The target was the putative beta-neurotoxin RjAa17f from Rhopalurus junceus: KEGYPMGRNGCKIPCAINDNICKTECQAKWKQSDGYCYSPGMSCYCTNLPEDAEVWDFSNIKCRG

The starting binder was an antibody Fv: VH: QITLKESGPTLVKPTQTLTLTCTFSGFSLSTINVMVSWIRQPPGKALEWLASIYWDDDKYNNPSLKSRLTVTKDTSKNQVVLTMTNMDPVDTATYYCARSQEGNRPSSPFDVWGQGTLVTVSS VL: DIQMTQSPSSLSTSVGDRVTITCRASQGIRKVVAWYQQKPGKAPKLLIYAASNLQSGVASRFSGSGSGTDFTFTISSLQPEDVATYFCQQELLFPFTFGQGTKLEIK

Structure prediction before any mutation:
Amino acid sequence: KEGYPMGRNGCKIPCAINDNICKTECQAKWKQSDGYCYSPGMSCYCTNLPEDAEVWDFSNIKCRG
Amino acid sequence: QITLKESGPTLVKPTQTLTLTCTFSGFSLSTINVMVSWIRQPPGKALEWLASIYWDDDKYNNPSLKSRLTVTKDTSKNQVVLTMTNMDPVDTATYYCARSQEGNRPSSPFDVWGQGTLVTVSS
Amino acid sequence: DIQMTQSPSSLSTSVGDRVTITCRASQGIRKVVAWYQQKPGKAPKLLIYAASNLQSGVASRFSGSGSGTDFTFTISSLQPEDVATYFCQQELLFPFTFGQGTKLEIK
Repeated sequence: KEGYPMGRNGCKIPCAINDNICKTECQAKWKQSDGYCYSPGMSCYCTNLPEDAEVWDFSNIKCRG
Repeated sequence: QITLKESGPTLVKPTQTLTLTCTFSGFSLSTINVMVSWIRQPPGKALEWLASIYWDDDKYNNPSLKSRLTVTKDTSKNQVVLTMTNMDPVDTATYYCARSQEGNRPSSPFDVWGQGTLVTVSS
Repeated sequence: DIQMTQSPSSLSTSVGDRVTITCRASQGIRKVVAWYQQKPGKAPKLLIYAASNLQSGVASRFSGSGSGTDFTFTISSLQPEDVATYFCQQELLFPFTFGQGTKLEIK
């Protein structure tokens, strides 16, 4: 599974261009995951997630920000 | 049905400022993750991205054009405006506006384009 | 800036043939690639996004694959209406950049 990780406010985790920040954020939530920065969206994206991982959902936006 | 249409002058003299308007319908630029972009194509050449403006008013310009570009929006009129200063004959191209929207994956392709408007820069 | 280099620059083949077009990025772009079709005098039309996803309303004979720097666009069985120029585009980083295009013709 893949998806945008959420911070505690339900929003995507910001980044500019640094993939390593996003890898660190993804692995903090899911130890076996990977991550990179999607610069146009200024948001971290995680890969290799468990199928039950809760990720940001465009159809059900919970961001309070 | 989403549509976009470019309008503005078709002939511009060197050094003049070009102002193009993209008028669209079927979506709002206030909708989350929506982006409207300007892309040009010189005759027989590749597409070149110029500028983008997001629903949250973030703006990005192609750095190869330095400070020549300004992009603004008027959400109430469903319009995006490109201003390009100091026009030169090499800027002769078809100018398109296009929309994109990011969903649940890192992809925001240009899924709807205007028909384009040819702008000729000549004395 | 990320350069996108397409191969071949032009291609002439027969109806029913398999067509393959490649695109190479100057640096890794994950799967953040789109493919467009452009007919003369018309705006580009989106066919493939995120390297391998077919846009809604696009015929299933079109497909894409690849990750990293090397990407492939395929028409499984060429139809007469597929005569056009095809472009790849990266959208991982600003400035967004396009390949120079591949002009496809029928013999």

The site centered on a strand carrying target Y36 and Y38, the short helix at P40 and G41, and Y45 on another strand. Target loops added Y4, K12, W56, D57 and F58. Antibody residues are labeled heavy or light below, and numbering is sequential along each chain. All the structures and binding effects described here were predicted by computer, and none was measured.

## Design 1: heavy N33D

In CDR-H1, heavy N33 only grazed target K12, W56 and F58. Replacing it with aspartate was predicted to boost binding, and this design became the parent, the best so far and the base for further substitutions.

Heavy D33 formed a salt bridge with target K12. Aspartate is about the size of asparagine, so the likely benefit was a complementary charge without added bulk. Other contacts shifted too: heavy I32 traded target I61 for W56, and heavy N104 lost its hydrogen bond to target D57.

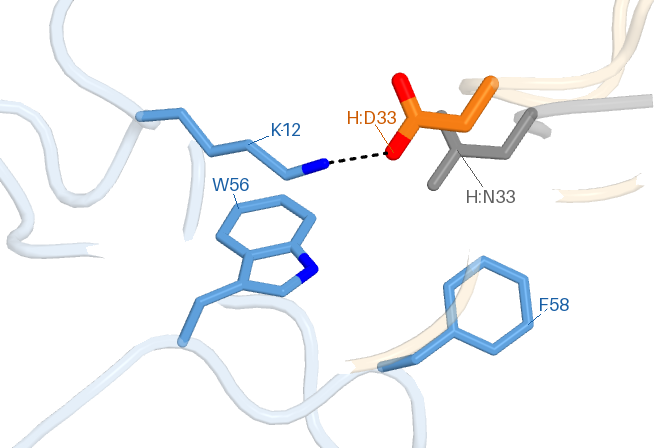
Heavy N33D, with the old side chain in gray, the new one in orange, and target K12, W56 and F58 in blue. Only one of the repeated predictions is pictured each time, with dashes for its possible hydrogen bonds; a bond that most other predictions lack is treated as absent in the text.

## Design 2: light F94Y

▸ **The problem**
Search the records for the string "hydrogen", and copy every line that holds it.

▸ **Result of the task**
Heavy D33 formed a salt bridge with target K12. Aspartate is about the size of asparagine, so the likely benefit was a complementary charge without added bulk. Other contacts shifted too: heavy I32 traded target I61 for W56, and heavy N104 lost its hydrogen bond to target D57.
Heavy N33D, with the old side chain in gray, the new one in orange, and target K12, W56 and F58 in blue. Only one of the repeated predictions is pictured each time, with dashes for its possible hydrogen bonds; a bond that most other predictions lack is treated as absent in the text.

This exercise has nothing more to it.